Rooney's note: Pat Durkin slam-dunked this one. For most people, the validity of the science is based on whether or not it is congruent with their pre-existing beliefs or biases. These expensive studies will have zero effect on the hunting public's opinion of the DNR's deer management program or the quality of deer density estimates.
Sometime before or soon after the state's traditional nine-day gun season opens on Nov. 18, we'll be treated to the findings of two high-profile studies involving Wisconsin's ever-popular white-tailed deer.
One study is by the Legislative Audit Bureau, which analyzed Wisconsin's costly efforts to control chronic wasting disease.
The other is by a panel of noted national deer biologists, who analyzed the Department of Natural Resources' deer census methods.
We're all eager to read the reports, but here's a certainty: A year from now, about 40 percent of deer hunters will be unhappy. Many will claim there are no deer where they hunt. Just as many will say "the DNR is killing way too many deer" where they hunt.
Another certainty? Neither survey addresses the obvious: How do we kill too many deer if they aren't there, year after year?
The fact is, about 40 percent of deer hunters have cried wolf since 1930.
This is mere recreational griping. Yet politicians and the Natural Resources Board forever spend money on redundant studies, foolishly assuming malcontents hunger for knowledge.
A more useful study might ask: Why do political leaders respond to nonsense? Is it the malcontents' persistence? Their repetition? Their passion?

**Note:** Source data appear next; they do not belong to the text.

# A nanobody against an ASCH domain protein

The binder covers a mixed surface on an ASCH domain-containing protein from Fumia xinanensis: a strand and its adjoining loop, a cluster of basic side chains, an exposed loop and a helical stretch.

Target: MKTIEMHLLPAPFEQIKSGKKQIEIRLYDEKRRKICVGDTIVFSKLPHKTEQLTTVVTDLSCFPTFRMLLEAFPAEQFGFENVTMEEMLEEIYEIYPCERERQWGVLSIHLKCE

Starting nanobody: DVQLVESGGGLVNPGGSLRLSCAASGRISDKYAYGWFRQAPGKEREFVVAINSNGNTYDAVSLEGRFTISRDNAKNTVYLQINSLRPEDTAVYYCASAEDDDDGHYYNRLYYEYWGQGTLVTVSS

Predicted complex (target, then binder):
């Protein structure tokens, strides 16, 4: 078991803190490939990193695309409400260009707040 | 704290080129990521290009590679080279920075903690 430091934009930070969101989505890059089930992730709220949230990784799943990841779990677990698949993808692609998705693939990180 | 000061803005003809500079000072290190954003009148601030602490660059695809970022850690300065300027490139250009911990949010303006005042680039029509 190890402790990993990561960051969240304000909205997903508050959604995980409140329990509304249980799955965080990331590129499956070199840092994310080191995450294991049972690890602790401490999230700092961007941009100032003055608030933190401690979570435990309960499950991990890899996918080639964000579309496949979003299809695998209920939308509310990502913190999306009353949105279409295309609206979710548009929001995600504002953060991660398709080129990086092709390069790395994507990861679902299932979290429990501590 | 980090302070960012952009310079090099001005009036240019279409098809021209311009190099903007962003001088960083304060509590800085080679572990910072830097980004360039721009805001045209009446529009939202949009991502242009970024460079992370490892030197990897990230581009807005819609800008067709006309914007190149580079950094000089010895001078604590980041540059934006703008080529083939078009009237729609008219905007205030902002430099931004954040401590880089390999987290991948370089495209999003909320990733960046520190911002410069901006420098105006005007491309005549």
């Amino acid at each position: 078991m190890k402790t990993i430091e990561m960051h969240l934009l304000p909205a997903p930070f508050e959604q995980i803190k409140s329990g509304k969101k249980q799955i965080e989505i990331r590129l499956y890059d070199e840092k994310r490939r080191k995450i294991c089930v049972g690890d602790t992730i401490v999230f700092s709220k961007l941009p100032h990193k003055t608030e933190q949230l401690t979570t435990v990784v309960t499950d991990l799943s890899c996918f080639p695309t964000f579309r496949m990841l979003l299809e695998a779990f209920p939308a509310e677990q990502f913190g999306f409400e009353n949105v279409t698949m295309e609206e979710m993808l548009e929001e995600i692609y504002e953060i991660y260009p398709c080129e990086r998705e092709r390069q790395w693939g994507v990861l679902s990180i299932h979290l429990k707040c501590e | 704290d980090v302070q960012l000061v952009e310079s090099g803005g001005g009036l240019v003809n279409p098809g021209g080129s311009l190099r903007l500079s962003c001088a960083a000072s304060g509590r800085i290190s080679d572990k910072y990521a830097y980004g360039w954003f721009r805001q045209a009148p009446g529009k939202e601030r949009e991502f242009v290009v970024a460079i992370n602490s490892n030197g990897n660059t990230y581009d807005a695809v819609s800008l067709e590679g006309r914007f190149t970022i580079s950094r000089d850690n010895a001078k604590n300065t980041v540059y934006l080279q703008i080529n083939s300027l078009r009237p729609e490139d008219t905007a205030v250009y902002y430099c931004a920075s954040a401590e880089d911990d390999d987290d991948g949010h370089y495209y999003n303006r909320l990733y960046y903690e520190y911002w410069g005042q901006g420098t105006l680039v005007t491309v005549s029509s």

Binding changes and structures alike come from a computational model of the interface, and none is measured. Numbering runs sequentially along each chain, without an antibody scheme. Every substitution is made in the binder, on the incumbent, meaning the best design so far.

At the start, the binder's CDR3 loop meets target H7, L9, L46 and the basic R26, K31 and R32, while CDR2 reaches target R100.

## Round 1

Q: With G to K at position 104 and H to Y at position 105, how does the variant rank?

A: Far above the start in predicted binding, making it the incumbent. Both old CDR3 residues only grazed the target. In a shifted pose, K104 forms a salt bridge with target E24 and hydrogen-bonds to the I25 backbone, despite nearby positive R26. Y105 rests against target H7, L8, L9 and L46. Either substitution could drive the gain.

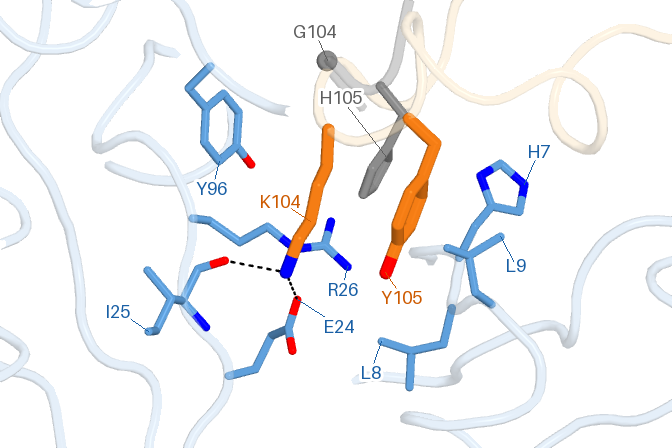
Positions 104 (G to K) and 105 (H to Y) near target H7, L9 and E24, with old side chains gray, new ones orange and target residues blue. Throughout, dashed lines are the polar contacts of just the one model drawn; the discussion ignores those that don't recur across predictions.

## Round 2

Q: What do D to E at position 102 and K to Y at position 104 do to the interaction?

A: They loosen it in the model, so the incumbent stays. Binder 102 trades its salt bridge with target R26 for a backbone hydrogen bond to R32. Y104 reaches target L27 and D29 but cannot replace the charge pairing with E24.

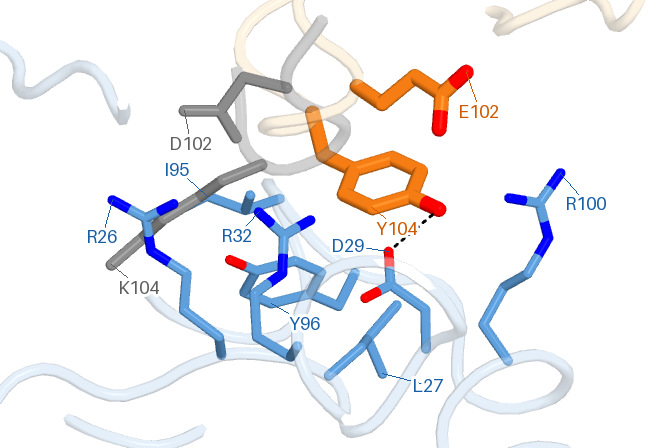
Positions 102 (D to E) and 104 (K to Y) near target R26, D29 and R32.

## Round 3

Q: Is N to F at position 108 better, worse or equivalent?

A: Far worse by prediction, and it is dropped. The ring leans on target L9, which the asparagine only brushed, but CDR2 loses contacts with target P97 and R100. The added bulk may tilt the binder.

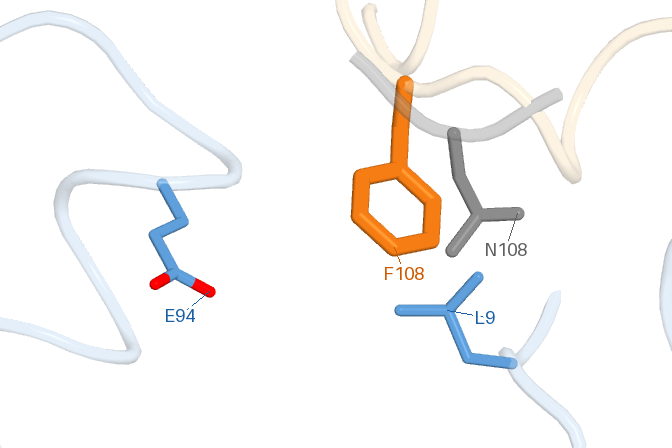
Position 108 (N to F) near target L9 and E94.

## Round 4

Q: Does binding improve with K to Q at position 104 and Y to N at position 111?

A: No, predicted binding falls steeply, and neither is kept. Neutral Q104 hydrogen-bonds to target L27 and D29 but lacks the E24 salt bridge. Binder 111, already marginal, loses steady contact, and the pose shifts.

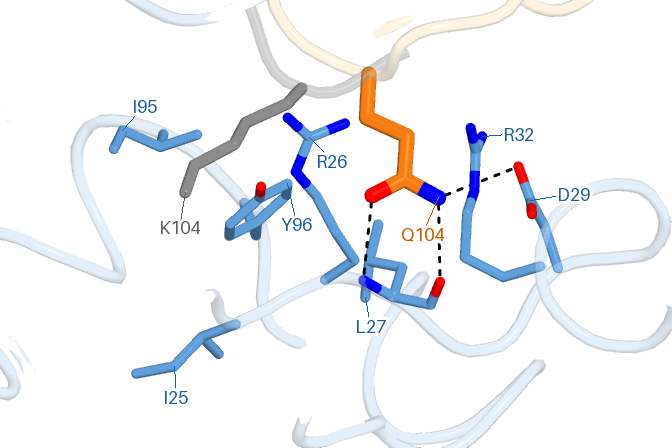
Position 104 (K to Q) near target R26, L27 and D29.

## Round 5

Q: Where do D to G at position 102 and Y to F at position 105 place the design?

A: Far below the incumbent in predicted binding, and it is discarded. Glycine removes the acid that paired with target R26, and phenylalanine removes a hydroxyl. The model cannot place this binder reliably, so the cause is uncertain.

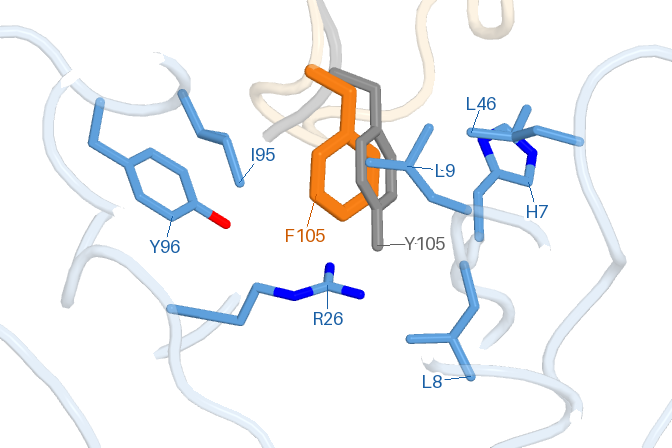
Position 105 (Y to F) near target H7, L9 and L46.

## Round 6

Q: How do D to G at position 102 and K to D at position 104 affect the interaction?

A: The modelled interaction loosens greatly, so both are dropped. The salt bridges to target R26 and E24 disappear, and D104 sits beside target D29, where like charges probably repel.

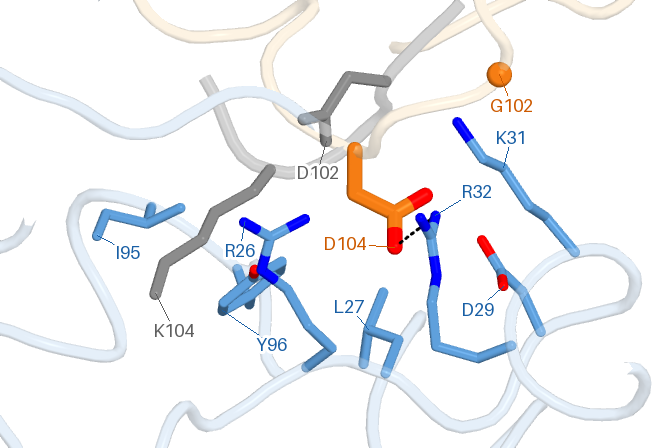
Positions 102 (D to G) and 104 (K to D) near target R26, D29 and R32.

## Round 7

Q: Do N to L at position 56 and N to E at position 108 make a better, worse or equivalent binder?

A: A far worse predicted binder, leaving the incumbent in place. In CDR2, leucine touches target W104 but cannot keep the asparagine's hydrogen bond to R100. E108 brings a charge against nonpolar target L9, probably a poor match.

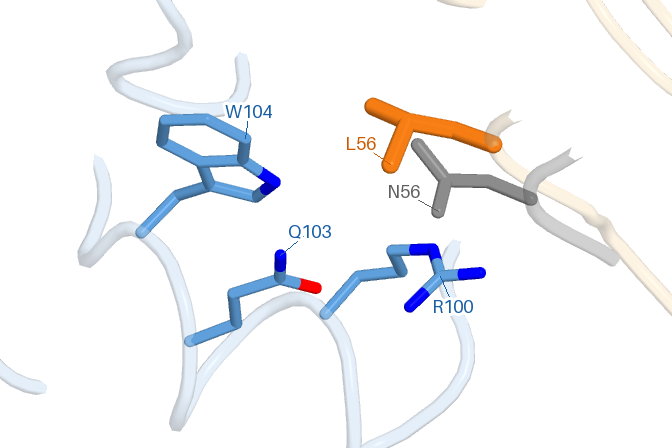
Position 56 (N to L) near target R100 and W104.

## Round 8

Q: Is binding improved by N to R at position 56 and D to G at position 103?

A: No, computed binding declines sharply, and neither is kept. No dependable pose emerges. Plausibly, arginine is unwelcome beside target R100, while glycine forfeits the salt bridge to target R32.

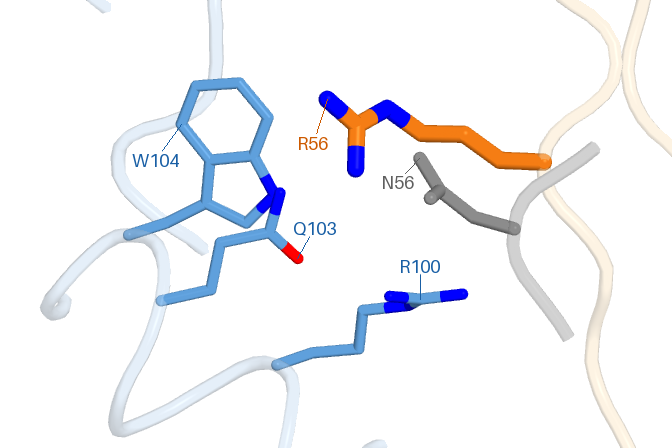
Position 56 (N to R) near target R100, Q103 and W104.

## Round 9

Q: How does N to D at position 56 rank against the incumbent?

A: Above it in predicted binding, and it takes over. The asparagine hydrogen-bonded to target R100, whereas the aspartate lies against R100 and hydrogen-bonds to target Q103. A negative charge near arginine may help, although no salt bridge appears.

Is there a psychiatrist in the house?
If our leaders studied the past 75 years of Wisconsin deer hunting, they might concede it's too crazy to comprehend or change. They might then tell the DNR: "Hey, sorry for the misunderstanding. Here's the keys to a rubber room. I have schools to fund, businesses to rescue and air and water to cleanse. Do what you must."
Too harsh? Maybe, but just because some deer hunters have mastered the tantrum doesn't mean we must honor it.
Wisconsin has so many whitetails that in 2005, we shot more bucks on opening day of gun season, 74,880, than the combined buck-antlerless kills during the entire nine-day seasons in 1970, 72,844; 1971, 70,835; and 1972, 74,827.
Further, on opening day, the combined 2005 buck-antlerless kill was 138,608 deer. That one-day kill is more than any single year's regular-season total from 1930 through 1979, when we registered 125,570 deer. The 1980 nine-day kill was 139,624.
Now let's look at Wisconsin's 2005 opening weekend, in which the buck-antlerless kill was 195,735. Just so we're clear, that's almost 200,000 dead deer in two days. We killed a similar total, 197,600, during the nine-day season in 1983, which was a record harvest.
For fun, let's ignore the opening-weekend harvest from last year and just compare the season's final seven-day kill, which was 111,193. Only three times from 1930 through 1974 did Wisconsin deer hunters shoot more deer during the nine-day gun season. Since 1975, when we registered 117,378 deer, we've stayed far above 110,000.
In case you didn't notice, we haven't even discussed the other deer seasons. During 2005, we also killed 78,450 deer during archery season, 53,127 during the October and December gun seasons and 8,553 during muzzleloading season.
Those totals came during a year when the traditional gun season ranked only seventh all-time. For further perspective, 2005 also was one of 14 seasons during the past 17 in which gun hunters registered more than 300,000 deer.
Think about that: All those hunting opportunities and all those millions of bloody carcass tags, and yet a 2005 DNR survey found 44 percent of deer hunters think agency biologists overestimate the herd.
The 2005 survey also found 36 percent of deer hunters rated their hunt's quality as "fairly low" or "very low," and 42 percent rated their satisfaction 6 or lower on a 10-point scale.
And rational people question the supremacy of self-pity and mudslinging?
One would think politicians understand the power of negativity and would not allow the 40-percenters to frustrate the other 60 percent of deer hunters.
Then again, maybe our leaders view the 40-percenters as kindred spirits.